- [TASK BRIEF] Leave out every picture and set down, exactly, the lines below from the one holding "Proline in place of Glu5, with target" up to and including the one holding "## Round 10".

- [MATERIAL PROVIDED]
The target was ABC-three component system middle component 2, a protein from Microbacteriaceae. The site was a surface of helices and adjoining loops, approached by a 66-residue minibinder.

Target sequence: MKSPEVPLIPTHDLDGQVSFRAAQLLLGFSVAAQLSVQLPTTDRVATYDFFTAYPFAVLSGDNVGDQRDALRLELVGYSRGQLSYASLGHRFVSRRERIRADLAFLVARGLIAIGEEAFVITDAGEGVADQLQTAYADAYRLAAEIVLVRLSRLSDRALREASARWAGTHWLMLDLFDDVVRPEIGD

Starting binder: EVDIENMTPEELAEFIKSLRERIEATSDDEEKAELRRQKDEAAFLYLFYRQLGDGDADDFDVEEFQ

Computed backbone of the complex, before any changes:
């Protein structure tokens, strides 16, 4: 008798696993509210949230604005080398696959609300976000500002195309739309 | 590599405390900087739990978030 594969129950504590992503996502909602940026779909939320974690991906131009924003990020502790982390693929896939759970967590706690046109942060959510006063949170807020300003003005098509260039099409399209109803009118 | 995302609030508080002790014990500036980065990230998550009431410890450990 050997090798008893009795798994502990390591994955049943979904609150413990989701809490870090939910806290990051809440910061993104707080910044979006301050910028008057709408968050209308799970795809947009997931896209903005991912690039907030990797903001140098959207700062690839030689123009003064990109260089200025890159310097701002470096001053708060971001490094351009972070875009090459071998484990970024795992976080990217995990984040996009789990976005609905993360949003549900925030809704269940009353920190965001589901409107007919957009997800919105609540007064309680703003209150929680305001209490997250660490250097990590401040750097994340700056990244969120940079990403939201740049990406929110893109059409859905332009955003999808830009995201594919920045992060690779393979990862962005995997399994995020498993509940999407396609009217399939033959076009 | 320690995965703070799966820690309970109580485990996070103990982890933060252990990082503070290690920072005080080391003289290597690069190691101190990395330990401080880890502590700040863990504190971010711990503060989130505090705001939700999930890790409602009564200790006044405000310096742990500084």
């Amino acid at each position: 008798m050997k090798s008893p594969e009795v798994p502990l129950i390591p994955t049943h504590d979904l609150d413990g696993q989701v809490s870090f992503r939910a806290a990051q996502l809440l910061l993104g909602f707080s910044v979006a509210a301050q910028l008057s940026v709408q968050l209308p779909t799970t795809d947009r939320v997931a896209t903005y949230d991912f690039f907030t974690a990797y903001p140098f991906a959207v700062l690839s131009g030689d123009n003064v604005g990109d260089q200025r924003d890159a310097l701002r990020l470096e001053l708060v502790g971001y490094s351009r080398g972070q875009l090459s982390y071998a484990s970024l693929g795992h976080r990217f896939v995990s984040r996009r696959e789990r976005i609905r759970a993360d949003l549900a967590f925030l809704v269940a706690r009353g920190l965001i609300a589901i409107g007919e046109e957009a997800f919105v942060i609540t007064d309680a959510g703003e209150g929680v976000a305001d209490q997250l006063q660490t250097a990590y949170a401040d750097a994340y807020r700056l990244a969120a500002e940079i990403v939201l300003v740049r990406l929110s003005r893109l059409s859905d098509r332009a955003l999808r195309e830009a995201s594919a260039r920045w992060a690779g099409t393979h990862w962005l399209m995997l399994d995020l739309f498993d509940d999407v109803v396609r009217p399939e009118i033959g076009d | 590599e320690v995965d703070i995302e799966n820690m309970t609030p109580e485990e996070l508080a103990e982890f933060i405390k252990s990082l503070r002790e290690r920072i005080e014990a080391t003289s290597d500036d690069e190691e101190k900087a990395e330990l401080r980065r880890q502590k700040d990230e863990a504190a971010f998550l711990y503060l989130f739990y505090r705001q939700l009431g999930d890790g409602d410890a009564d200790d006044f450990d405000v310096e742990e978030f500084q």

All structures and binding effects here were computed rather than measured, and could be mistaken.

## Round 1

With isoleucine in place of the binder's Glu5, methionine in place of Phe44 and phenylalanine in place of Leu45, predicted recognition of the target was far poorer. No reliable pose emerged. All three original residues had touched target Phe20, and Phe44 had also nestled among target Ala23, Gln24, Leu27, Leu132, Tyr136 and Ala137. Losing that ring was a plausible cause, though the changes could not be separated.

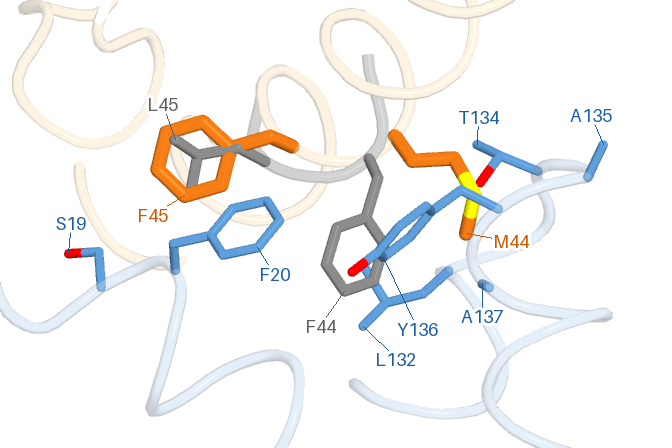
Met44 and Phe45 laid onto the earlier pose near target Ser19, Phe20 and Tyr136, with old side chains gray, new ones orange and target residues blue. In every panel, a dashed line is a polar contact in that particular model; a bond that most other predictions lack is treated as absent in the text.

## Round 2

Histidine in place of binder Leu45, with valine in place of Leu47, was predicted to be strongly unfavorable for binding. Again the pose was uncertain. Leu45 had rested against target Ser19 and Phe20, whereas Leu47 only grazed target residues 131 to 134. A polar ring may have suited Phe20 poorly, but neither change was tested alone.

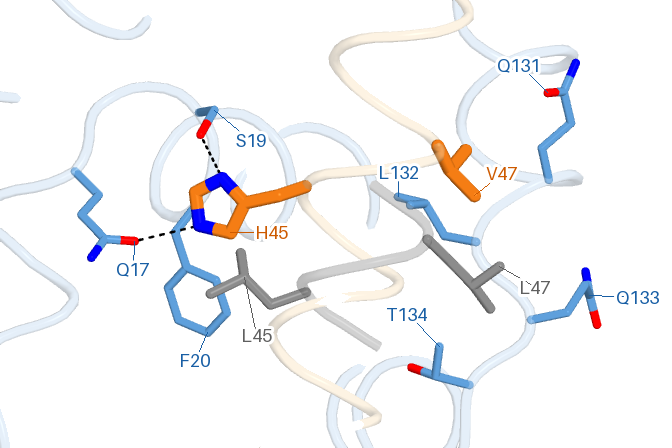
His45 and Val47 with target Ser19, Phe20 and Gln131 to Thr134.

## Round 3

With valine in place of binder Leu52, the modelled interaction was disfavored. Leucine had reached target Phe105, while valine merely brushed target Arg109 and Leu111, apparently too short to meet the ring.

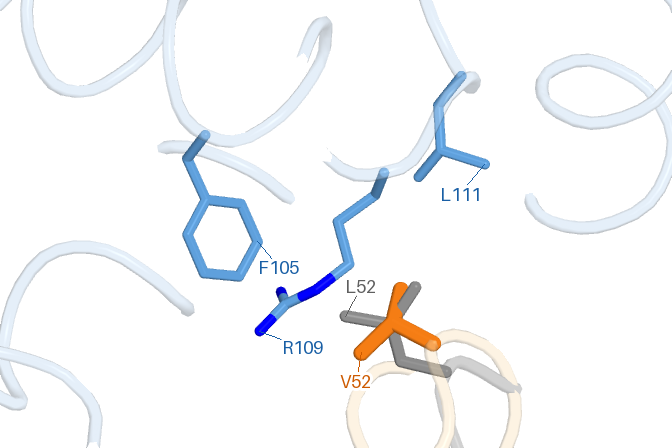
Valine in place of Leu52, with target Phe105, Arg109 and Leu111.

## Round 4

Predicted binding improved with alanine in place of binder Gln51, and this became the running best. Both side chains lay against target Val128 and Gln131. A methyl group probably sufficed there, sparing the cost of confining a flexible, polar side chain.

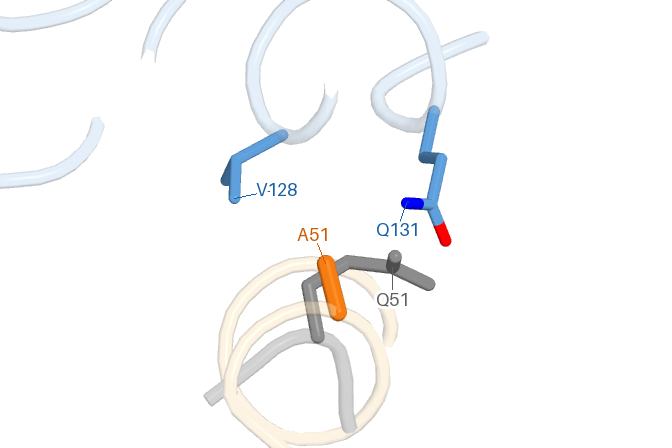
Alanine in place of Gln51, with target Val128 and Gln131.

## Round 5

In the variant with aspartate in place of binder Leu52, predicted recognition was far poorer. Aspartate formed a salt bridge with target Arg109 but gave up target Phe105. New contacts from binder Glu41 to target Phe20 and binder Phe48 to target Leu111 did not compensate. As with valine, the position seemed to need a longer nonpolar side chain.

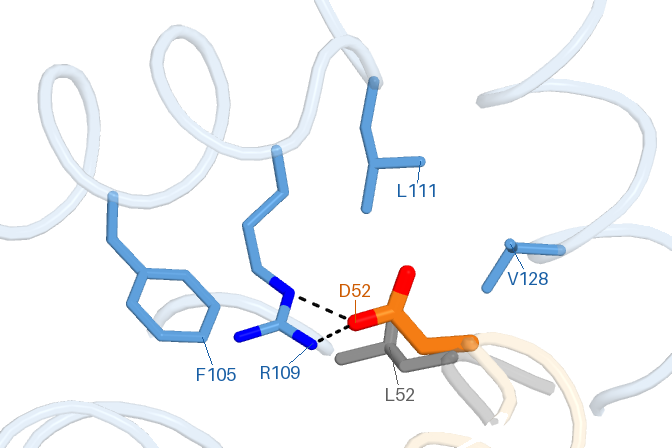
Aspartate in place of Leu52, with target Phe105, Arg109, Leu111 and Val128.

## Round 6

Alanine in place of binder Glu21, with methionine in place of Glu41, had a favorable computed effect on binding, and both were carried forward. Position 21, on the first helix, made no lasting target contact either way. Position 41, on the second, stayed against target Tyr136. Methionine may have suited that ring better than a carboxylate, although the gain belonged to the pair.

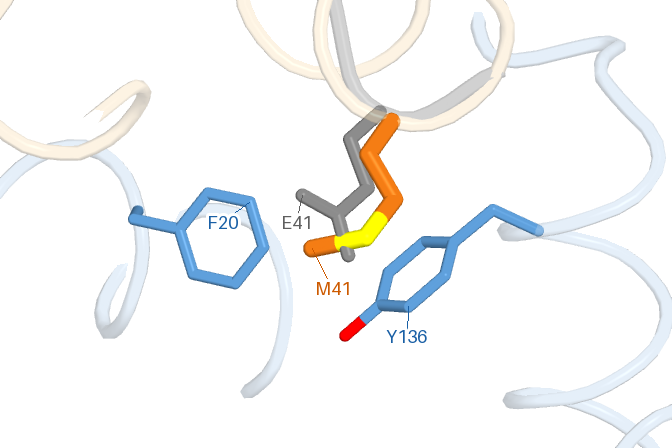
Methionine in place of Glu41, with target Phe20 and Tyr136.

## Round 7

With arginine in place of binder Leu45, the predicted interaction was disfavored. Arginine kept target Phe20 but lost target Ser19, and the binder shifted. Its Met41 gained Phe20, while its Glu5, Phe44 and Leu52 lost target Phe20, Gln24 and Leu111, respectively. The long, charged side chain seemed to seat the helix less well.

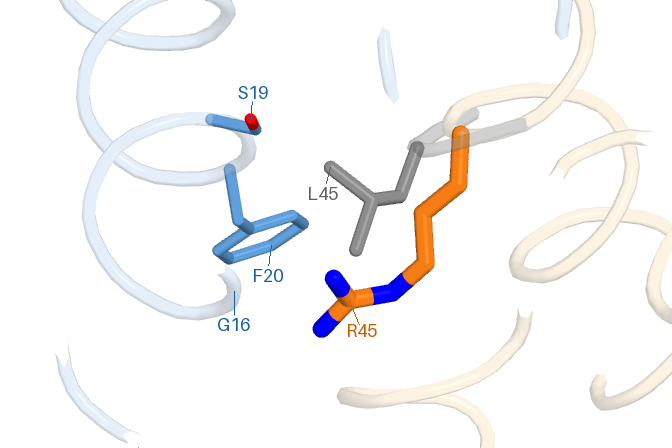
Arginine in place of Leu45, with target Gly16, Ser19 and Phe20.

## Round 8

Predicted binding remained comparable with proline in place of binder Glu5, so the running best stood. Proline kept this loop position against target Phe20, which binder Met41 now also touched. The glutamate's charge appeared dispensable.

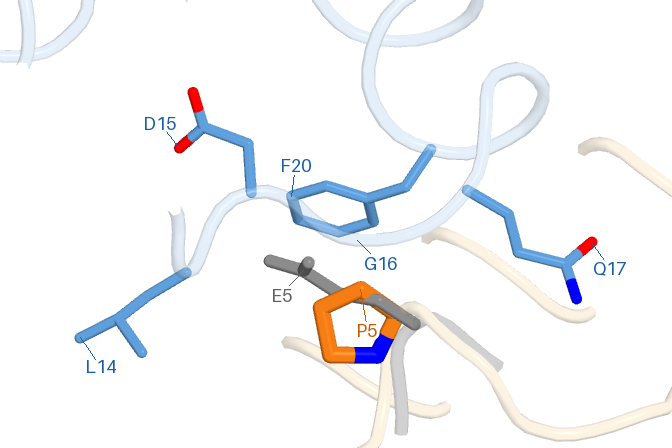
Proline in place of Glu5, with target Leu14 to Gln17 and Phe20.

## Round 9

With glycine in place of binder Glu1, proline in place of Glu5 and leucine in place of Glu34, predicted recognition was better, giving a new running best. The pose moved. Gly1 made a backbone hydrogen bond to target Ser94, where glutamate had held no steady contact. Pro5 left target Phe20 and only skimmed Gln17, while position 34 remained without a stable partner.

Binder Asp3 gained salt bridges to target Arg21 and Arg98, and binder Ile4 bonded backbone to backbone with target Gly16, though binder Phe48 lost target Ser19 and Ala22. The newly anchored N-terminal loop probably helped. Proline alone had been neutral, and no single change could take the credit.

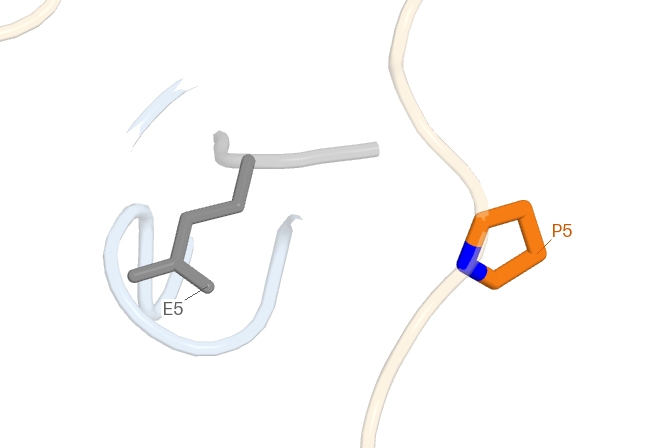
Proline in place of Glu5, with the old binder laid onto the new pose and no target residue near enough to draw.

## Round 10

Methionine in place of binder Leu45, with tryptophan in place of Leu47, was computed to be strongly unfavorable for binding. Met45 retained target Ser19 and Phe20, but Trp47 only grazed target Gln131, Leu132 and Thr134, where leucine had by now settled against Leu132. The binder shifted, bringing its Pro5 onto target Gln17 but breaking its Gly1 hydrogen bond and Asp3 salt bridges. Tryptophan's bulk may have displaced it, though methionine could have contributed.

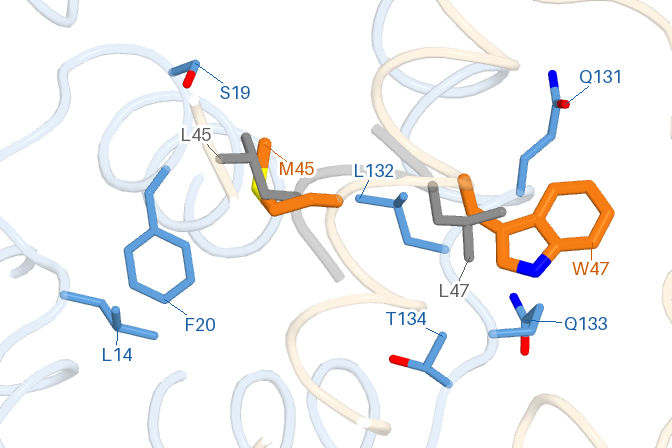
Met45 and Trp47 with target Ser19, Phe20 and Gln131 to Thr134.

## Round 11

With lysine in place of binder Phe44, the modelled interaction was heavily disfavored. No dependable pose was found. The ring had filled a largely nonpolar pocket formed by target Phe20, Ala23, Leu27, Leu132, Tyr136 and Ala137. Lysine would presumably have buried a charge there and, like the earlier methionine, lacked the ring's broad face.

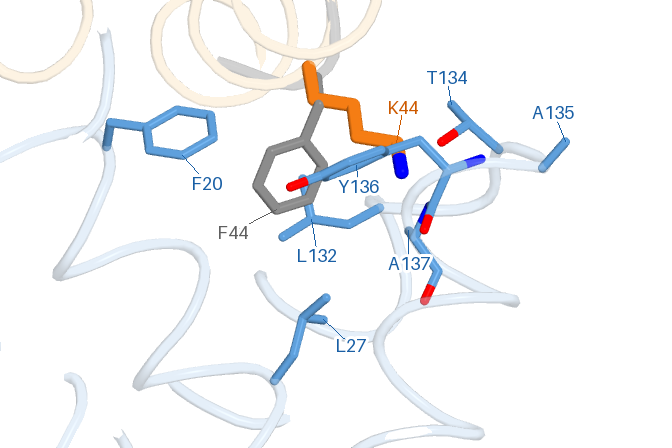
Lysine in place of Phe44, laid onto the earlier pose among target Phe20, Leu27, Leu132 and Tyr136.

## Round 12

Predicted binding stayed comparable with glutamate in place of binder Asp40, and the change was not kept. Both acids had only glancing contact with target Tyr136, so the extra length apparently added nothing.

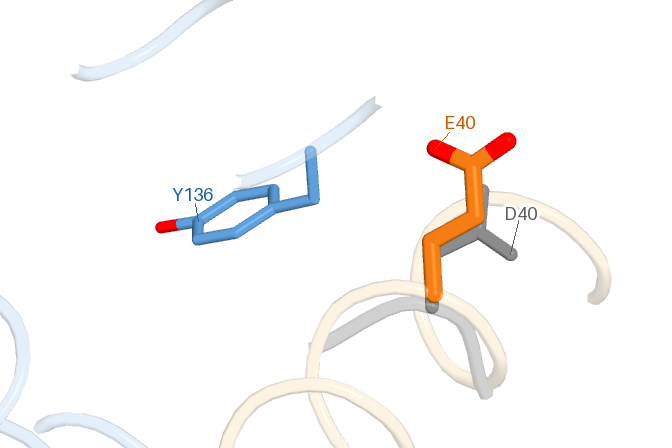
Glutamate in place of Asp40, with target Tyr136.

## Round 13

- [EXERCISE RESULT]
Proline in place of Glu5, with target Leu14 to Gln17 and Phe20.

## Round 9

With glycine in place of binder Glu1, proline in place of Glu5 and leucine in place of Glu34, predicted recognition was better, giving a new running best. The pose moved. Gly1 made a backbone hydrogen bond to target Ser94, where glutamate had held no steady contact. Pro5 left target Phe20 and only skimmed Gln17, while position 34 remained without a stable partner.

Binder Asp3 gained salt bridges to target Arg21 and Arg98, and binder Ile4 bonded backbone to backbone with target Gly16, though binder Phe48 lost target Ser19 and Ala22. The newly anchored N-terminal loop probably helped. Proline alone had been neutral, and no single change could take the credit.

Proline in place of Glu5, with the old binder laid onto the new pose and no target residue near enough to draw.

## Round 10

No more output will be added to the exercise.